**WHAT IS REQUIRED**
The records underneath are to be printed in full and exactly, with no pictures carried over.
##### DATA SECTION #####
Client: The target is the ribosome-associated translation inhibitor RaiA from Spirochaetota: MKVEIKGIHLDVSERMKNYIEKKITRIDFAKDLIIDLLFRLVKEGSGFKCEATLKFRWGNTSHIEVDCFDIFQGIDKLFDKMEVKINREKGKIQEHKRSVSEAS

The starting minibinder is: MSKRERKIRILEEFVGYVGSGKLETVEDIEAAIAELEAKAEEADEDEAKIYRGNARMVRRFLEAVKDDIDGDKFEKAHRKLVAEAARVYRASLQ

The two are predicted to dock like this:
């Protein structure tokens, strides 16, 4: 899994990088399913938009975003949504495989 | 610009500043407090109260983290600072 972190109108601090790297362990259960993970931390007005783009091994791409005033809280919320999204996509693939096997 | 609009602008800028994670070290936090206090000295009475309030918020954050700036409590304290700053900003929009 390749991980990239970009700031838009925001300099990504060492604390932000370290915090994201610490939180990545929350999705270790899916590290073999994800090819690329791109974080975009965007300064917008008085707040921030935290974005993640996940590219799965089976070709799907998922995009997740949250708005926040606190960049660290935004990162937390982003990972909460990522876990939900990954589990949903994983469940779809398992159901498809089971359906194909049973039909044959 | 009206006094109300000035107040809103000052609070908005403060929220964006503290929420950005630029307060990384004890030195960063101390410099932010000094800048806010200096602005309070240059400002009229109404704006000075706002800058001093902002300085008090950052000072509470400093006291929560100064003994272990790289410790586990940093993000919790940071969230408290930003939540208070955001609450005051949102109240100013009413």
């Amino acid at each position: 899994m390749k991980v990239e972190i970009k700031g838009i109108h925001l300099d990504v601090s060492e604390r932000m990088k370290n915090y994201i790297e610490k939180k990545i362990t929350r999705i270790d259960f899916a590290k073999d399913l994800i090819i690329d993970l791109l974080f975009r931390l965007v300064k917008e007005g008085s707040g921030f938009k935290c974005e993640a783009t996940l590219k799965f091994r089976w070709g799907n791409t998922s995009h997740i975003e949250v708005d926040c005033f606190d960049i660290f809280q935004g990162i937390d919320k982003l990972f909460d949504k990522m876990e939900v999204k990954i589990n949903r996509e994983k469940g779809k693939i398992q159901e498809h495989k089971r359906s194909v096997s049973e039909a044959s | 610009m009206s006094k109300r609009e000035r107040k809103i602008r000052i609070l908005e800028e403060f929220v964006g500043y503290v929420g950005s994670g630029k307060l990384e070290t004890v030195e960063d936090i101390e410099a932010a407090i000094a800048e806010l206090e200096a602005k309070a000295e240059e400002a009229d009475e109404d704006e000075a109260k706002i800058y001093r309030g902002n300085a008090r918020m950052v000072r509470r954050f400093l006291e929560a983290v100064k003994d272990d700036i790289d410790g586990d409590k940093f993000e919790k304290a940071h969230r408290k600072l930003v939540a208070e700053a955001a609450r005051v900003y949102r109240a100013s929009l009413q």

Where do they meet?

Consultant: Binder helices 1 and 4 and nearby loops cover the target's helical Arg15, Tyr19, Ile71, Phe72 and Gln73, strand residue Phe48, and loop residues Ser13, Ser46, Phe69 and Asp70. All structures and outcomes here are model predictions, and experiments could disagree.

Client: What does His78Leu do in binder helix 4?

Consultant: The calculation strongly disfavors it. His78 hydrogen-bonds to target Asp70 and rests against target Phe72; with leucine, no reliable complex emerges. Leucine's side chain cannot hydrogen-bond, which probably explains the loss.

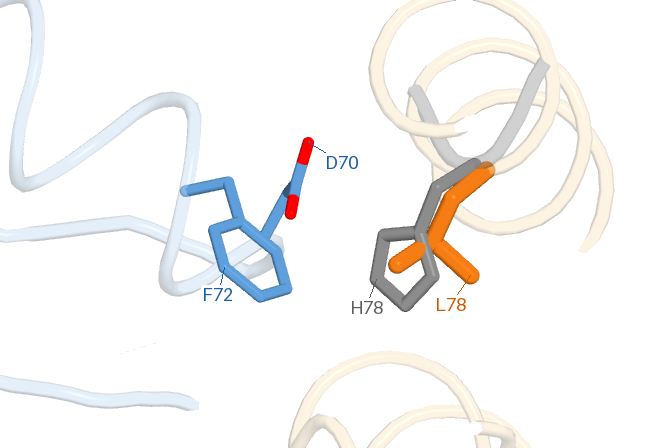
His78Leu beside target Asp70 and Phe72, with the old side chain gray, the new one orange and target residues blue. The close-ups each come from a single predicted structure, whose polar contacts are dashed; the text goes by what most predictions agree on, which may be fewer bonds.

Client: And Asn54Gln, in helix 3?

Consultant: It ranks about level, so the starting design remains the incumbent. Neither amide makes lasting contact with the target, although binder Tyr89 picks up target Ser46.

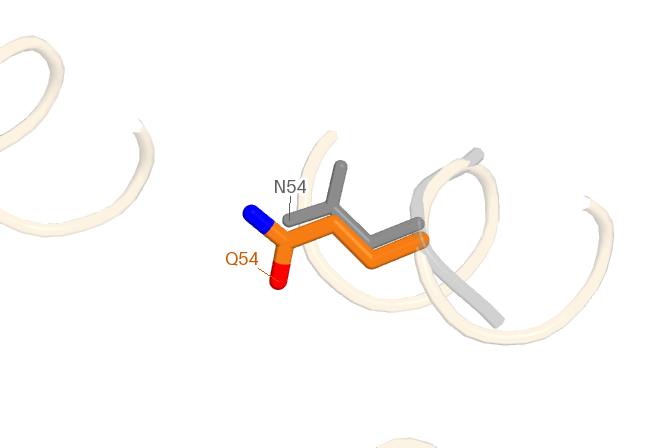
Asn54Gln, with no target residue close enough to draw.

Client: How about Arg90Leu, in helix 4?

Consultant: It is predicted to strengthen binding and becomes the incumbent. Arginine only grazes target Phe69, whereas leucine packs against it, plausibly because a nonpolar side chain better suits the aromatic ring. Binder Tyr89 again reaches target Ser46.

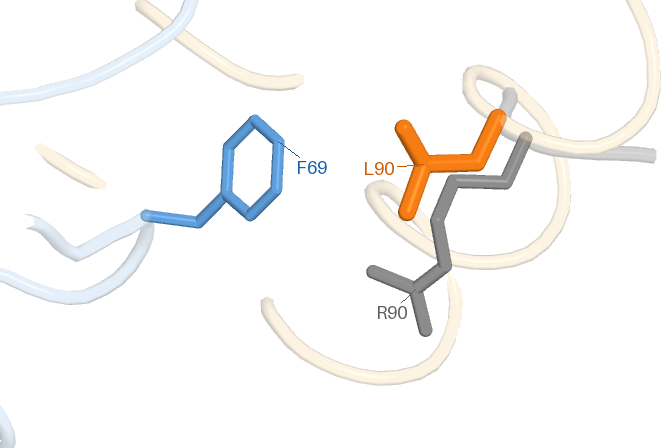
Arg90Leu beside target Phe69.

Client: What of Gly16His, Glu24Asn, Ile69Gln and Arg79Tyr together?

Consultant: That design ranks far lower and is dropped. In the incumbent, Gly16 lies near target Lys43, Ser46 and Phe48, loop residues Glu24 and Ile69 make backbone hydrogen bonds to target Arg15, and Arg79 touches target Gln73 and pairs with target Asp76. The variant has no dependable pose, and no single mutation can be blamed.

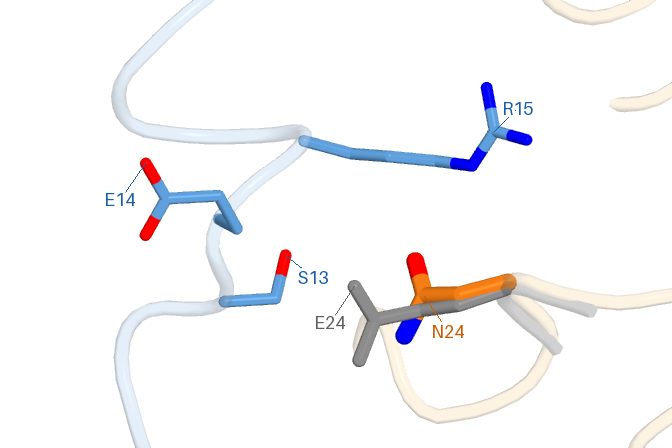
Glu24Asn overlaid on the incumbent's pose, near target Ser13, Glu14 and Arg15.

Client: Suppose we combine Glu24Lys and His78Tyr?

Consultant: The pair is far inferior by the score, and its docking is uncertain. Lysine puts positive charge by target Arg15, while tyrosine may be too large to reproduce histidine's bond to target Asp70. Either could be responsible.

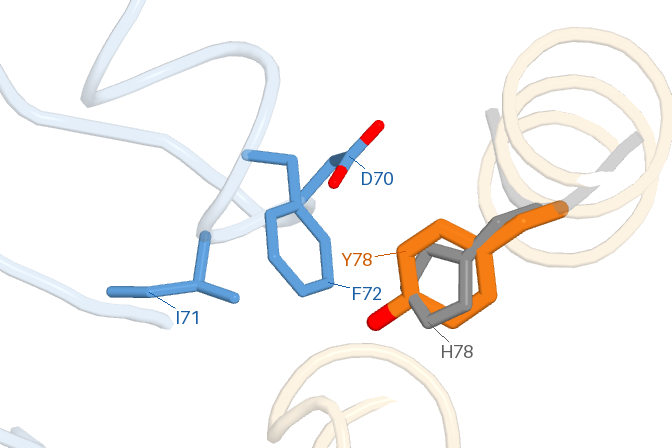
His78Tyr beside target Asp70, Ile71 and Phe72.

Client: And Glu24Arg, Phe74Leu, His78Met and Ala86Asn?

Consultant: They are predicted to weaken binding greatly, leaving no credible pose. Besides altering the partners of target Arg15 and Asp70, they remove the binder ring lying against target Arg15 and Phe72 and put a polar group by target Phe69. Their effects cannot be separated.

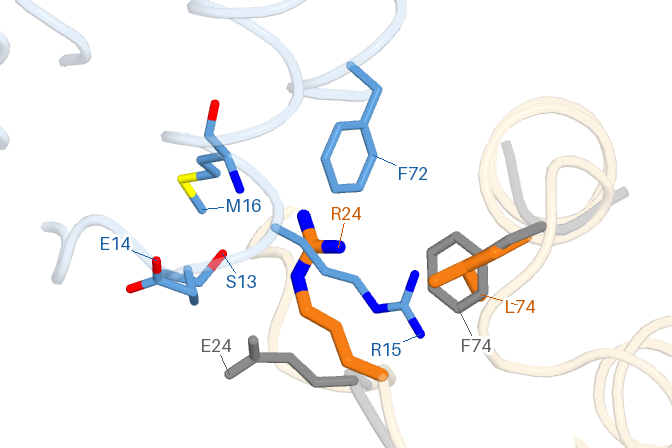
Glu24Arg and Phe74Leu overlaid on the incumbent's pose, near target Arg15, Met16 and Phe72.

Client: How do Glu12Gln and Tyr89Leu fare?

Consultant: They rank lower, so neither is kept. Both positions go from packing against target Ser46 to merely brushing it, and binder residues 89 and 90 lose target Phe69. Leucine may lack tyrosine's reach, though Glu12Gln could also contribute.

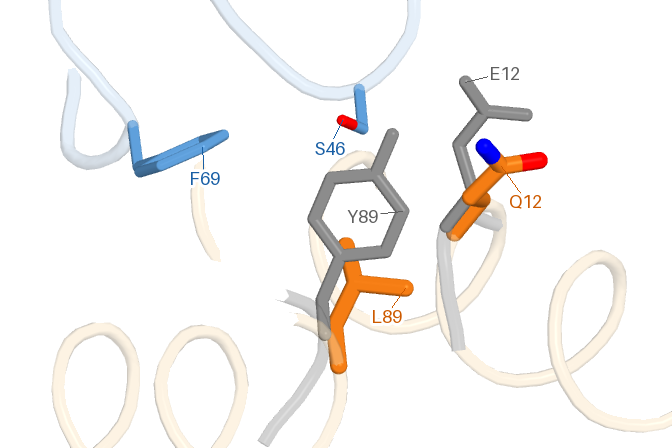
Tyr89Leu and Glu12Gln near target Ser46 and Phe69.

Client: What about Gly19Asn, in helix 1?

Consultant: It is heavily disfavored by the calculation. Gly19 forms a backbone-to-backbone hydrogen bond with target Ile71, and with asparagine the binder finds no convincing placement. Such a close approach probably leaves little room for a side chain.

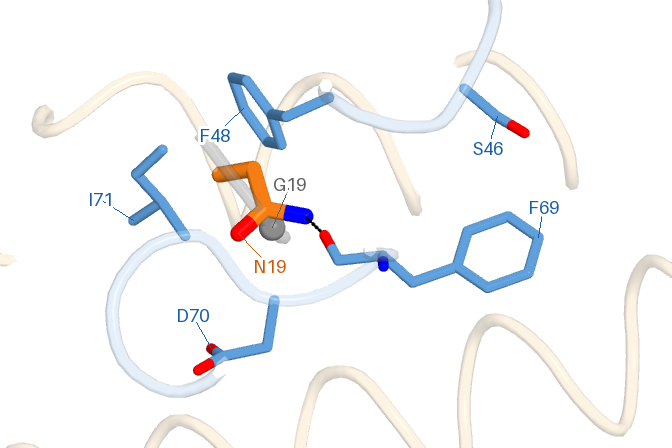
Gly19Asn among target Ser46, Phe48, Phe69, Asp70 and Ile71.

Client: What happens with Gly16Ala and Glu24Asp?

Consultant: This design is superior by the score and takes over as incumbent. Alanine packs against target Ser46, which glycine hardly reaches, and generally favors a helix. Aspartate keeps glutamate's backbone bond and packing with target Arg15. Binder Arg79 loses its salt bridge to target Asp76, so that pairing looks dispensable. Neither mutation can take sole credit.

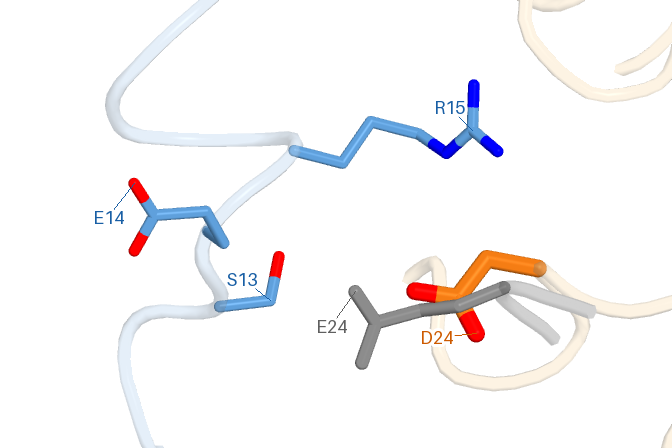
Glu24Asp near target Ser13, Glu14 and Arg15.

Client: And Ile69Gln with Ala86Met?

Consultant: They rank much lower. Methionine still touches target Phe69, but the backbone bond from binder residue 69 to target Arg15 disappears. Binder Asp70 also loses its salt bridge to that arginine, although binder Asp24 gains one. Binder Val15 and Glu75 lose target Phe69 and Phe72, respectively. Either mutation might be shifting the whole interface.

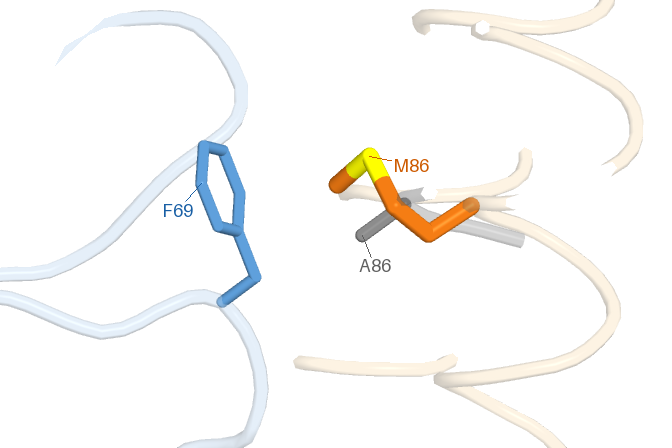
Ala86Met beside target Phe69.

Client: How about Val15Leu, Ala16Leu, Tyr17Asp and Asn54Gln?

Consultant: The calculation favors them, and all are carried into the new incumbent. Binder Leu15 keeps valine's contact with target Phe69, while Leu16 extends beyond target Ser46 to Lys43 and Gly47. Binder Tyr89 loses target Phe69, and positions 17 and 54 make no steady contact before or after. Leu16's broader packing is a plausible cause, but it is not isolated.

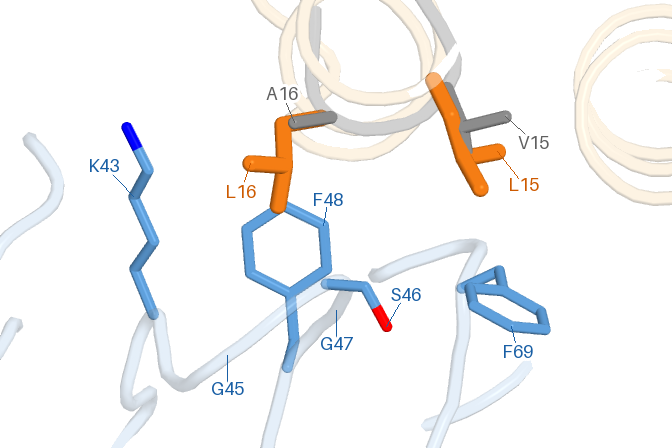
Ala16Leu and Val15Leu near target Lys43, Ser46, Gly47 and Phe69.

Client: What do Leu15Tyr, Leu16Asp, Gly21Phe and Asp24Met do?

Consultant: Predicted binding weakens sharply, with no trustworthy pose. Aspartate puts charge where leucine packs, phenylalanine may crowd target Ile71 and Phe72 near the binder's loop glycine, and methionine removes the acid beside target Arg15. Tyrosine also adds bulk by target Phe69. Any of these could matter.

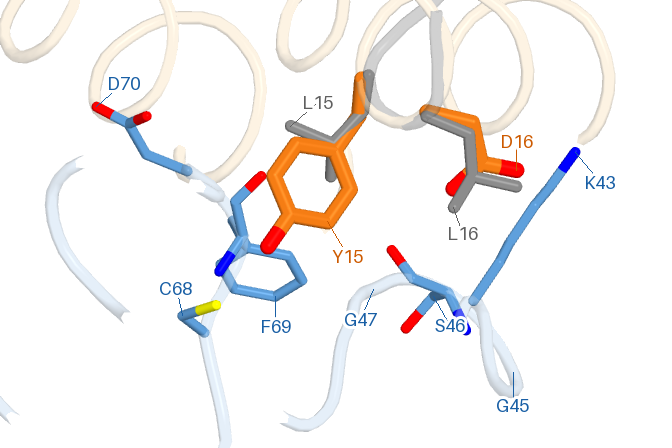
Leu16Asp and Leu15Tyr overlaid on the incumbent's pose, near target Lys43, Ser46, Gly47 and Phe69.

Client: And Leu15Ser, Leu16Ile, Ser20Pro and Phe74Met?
#####
**EXERCISE RESULT**
Client: The target is the ribosome-associated translation inhibitor RaiA from Spirochaetota: MKVEIKGIHLDVSERMKNYIEKKITRIDFAKDLIIDLLFRLVKEGSGFKCEATLKFRWGNTSHIEVDCFDIFQGIDKLFDKMEVKINREKGKIQEHKRSVSEAS

The starting minibinder is: MSKRERKIRILEEFVGYVGSGKLETVEDIEAAIAELEAKAEEADEDEAKIYRGNARMVRRFLEAVKDDIDGDKFEKAHRKLVAEAARVYRASLQ

The two are predicted to dock like this:
């Protein structure tokens, strides 16, 4: 899994990088399913938009975003949504495989 | 610009500043407090109260983290600072 972190109108601090790297362990259960993970931390007005783009091994791409005033809280919320999204996509693939096997 | 609009602008800028994670070290936090206090000295009475309030918020954050700036409590304290700053900003929009 390749991980990239970009700031838009925001300099990504060492604390932000370290915090994201610490939180990545929350999705270790899916590290073999994800090819690329791109974080975009965007300064917008008085707040921030935290974005993640996940590219799965089976070709799907998922995009997740949250708005926040606190960049660290935004990162937390982003990972909460990522876990939900990954589990949903994983469940779809398992159901498809089971359906194909049973039909044959 | 009206006094109300000035107040809103000052609070908005403060929220964006503290929420950005630029307060990384004890030195960063101390410099932010000094800048806010200096602005309070240059400002009229109404704006000075706002800058001093902002300085008090950052000072509470400093006291929560100064003994272990790289410790586990940093993000919790940071969230408290930003939540208070955001609450005051949102109240100013009413």
């Amino acid at each position: 899994m390749k991980v990239e972190i970009k700031g838009i109108h925001l300099d990504v601090s060492e604390r932000m990088k370290n915090y994201i790297e610490k939180k990545i362990t929350r999705i270790d259960f899916a590290k073999d399913l994800i090819i690329d993970l791109l974080f975009r931390l965007v300064k917008e007005g008085s707040g921030f938009k935290c974005e993640a783009t996940l590219k799965f091994r089976w070709g799907n791409t998922s995009h997740i975003e949250v708005d926040c005033f606190d960049i660290f809280q935004g990162i937390d919320k982003l990972f909460d949504k990522m876990e939900v999204k990954i589990n949903r996509e994983k469940g779809k693939i398992q159901e498809h495989k089971r359906s194909v096997s049973e039909a044959s | 610009m009206s006094k109300r609009e000035r107040k809103i602008r000052i609070l908005e800028e403060f929220v964006g500043y503290v929420g950005s994670g630029k307060l990384e070290t004890v030195e960063d936090i101390e410099a932010a407090i000094a800048e806010l206090e200096a602005k309070a000295e240059e400002a009229d009475e109404d704006e000075a109260k706002i800058y001093r309030g902002n300085a008090r918020m950052v000072r509470r954050f400093l006291e929560a983290v100064k003994d272990d700036i790289d410790g586990d409590k940093f993000e919790k304290a940071h969230r408290k600072l930003v939540a208070e700053a955001a609450r005051v900003y949102r109240a100013s929009l009413q």

Where do they meet?

Consultant: Binder helices 1 and 4 and nearby loops cover the target's helical Arg15, Tyr19, Ile71, Phe72 and Gln73, strand residue Phe48, and loop residues Ser13, Ser46, Phe69 and Asp70. All structures and outcomes here are model predictions, and experiments could disagree.

Client: What does His78Leu do in binder helix 4?

Consultant: The calculation strongly disfavors it. His78 hydrogen-bonds to target Asp70 and rests against target Phe72; with leucine, no reliable complex emerges. Leucine's side chain cannot hydrogen-bond, which probably explains the loss.

His78Leu beside target Asp70 and Phe72, with the old side chain gray, the new one orange and target residues blue. The close-ups each come from a single predicted structure, whose polar contacts are dashed; the text goes by what most predictions agree on, which may be fewer bonds.

Client: And Asn54Gln, in helix 3?

Consultant: It ranks about level, so the starting design remains the incumbent. Neither amide makes lasting contact with the target, although binder Tyr89 picks up target Ser46.

Asn54Gln, with no target residue close enough to draw.

Client: How about Arg90Leu, in helix 4?

Consultant: It is predicted to strengthen binding and becomes the incumbent. Arginine only grazes target Phe69, whereas leucine packs against it, plausibly because a nonpolar side chain better suits the aromatic ring. Binder Tyr89 again reaches target Ser46.

Arg90Leu beside target Phe69.

Client: What of Gly16His, Glu24Asn, Ile69Gln and Arg79Tyr together?

Consultant: That design ranks far lower and is dropped. In the incumbent, Gly16 lies near target Lys43, Ser46 and Phe48, loop residues Glu24 and Ile69 make backbone hydrogen bonds to target Arg15, and Arg79 touches target Gln73 and pairs with target Asp76. The variant has no dependable pose, and no single mutation can be blamed.

Glu24Asn overlaid on the incumbent's pose, near target Ser13, Glu14 and Arg15.

Client: Suppose we combine Glu24Lys and His78Tyr?

Consultant: The pair is far inferior by the score, and its docking is uncertain. Lysine puts positive charge by target Arg15, while tyrosine may be too large to reproduce histidine's bond to target Asp70. Either could be responsible.

His78Tyr beside target Asp70, Ile71 and Phe72.

Client: And Glu24Arg, Phe74Leu, His78Met and Ala86Asn?

Consultant: They are predicted to weaken binding greatly, leaving no credible pose. Besides altering the partners of target Arg15 and Asp70, they remove the binder ring lying against target Arg15 and Phe72 and put a polar group by target Phe69. Their effects cannot be separated.

Glu24Arg and Phe74Leu overlaid on the incumbent's pose, near target Arg15, Met16 and Phe72.

Client: How do Glu12Gln and Tyr89Leu fare?

Consultant: They rank lower, so neither is kept. Both positions go from packing against target Ser46 to merely brushing it, and binder residues 89 and 90 lose target Phe69. Leucine may lack tyrosine's reach, though Glu12Gln could also contribute.

Tyr89Leu and Glu12Gln near target Ser46 and Phe69.

Client: What about Gly19Asn, in helix 1?

Consultant: It is heavily disfavored by the calculation. Gly19 forms a backbone-to-backbone hydrogen bond with target Ile71, and with asparagine the binder finds no convincing placement. Such a close approach probably leaves little room for a side chain.

Gly19Asn among target Ser46, Phe48, Phe69, Asp70 and Ile71.

Client: What happens with Gly16Ala and Glu24Asp?

Consultant: This design is superior by the score and takes over as incumbent. Alanine packs against target Ser46, which glycine hardly reaches, and generally favors a helix. Aspartate keeps glutamate's backbone bond and packing with target Arg15. Binder Arg79 loses its salt bridge to target Asp76, so that pairing looks dispensable. Neither mutation can take sole credit.

Glu24Asp near target Ser13, Glu14 and Arg15.

Client: And Ile69Gln with Ala86Met?

Consultant: They rank much lower. Methionine still touches target Phe69, but the backbone bond from binder residue 69 to target Arg15 disappears. Binder Asp70 also loses its salt bridge to that arginine, although binder Asp24 gains one. Binder Val15 and Glu75 lose target Phe69 and Phe72, respectively. Either mutation might be shifting the whole interface.

Ala86Met beside target Phe69.

Client: How about Val15Leu, Ala16Leu, Tyr17Asp and Asn54Gln?

Consultant: The calculation favors them, and all are carried into the new incumbent. Binder Leu15 keeps valine's contact with target Phe69, while Leu16 extends beyond target Ser46 to Lys43 and Gly47. Binder Tyr89 loses target Phe69, and positions 17 and 54 make no steady contact before or after. Leu16's broader packing is a plausible cause, but it is not isolated.

Ala16Leu and Val15Leu near target Lys43, Ser46, Gly47 and Phe69.

Client: What do Leu15Tyr, Leu16Asp, Gly21Phe and Asp24Met do?

Consultant: Predicted binding weakens sharply, with no trustworthy pose. Aspartate puts charge where leucine packs, phenylalanine may crowd target Ile71 and Phe72 near the binder's loop glycine, and methionine removes the acid beside target Arg15. Tyrosine also adds bulk by target Phe69. Any of these could matter.

Leu16Asp and Leu15Tyr overlaid on the incumbent's pose, near target Lys43, Ser46, Gly47 and Phe69.

Client: And Leu15Ser, Leu16Ile, Ser20Pro and Phe74Met?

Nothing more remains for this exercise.